Dans ma tradition ghanéenne, la résonance des discours de combat spirituel avec les croyances traditionnelles sur le mal signifie que la quasi-totalité des Églises prennent très au sérieux la théologie du mal. On enseigne même à croire que, dans le cadre de la mission, la résistance à l’Évangile est parfois provoquée par des agents de Satan, dont notamment les esprits malveillants associés aux religions autochtones. Les agents de Satan, croit-on, aveugleraient les convertis potentiels à la vérité et les conduiraient aussi à la ruine en les poussant à faire toutes sortes de mauvais choix moraux dans leur vie, notamment boire, fumer et des perversions sexuelles.
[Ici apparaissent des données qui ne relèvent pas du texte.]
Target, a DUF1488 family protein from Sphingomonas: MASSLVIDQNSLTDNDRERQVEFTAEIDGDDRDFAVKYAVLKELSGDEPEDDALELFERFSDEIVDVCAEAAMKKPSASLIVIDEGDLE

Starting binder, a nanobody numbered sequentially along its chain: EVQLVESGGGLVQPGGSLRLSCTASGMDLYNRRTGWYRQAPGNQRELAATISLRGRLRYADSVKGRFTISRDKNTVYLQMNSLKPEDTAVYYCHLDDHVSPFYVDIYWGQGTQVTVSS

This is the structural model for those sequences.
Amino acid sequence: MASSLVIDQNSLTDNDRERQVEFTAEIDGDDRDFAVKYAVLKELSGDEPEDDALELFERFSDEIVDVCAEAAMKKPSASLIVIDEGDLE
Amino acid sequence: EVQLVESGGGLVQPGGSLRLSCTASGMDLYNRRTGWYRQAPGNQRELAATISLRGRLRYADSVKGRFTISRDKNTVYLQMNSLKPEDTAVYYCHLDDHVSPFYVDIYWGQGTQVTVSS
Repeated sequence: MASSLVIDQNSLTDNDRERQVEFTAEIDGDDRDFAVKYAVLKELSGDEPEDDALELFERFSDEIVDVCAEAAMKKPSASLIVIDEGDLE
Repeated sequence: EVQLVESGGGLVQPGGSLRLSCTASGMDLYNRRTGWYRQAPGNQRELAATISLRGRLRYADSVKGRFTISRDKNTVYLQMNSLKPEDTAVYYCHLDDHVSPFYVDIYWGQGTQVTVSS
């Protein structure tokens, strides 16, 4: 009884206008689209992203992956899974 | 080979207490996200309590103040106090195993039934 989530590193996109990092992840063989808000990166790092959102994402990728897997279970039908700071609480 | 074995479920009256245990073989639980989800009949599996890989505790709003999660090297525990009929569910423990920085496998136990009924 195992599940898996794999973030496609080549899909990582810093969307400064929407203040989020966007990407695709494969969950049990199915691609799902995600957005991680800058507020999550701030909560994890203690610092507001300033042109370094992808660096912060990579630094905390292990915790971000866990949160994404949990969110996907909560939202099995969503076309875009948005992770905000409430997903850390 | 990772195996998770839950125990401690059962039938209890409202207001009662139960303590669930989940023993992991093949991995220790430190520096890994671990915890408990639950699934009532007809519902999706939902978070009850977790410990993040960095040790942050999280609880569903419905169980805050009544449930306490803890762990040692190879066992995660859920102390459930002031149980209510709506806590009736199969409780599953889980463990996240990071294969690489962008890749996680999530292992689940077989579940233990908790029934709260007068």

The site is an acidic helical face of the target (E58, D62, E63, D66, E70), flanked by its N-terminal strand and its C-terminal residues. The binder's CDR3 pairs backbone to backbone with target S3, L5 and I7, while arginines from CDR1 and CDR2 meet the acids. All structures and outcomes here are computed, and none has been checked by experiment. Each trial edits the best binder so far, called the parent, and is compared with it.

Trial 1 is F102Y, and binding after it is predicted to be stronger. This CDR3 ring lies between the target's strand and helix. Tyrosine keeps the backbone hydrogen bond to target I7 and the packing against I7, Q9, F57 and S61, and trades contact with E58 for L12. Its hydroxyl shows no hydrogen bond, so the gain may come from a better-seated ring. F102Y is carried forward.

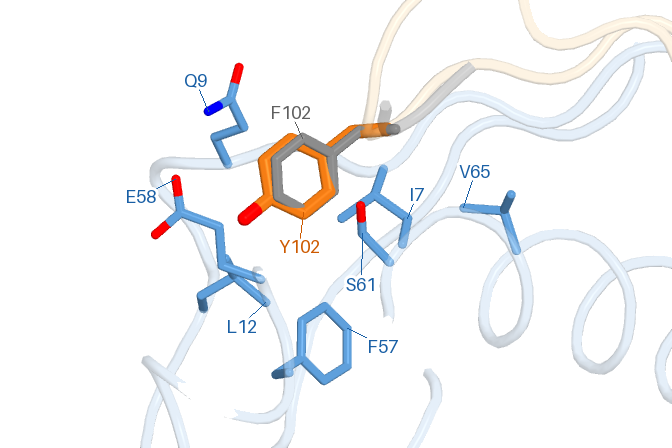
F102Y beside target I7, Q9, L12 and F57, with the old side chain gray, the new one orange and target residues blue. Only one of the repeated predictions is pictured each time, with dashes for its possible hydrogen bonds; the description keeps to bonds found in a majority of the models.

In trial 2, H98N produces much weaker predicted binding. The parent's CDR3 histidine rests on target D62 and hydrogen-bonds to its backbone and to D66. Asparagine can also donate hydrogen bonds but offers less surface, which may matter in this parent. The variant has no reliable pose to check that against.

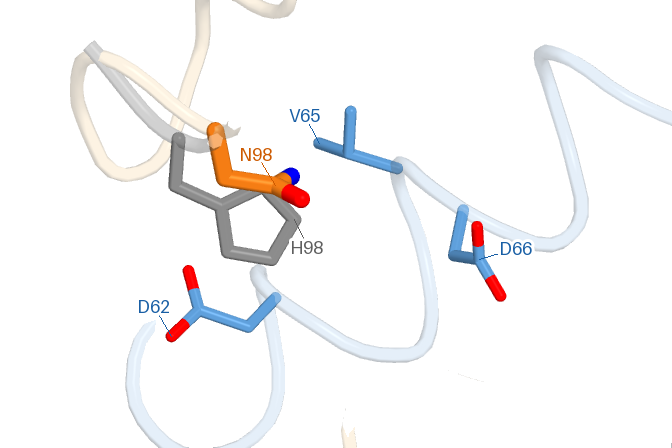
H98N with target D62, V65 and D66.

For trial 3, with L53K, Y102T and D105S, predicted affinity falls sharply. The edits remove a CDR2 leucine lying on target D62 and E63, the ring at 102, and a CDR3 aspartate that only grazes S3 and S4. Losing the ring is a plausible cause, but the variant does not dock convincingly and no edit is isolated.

En outre, les discours ghanéens sur le combat spirituel identifient des « démons territoriaux », dont les activités comprennent une influence négative sur des communautés entières. La capacité des Églises pentecôtistes à traiter les esprits surnaturels explique en partie la croissance des Églises pentecôtistes indépendantes en Afrique.[3]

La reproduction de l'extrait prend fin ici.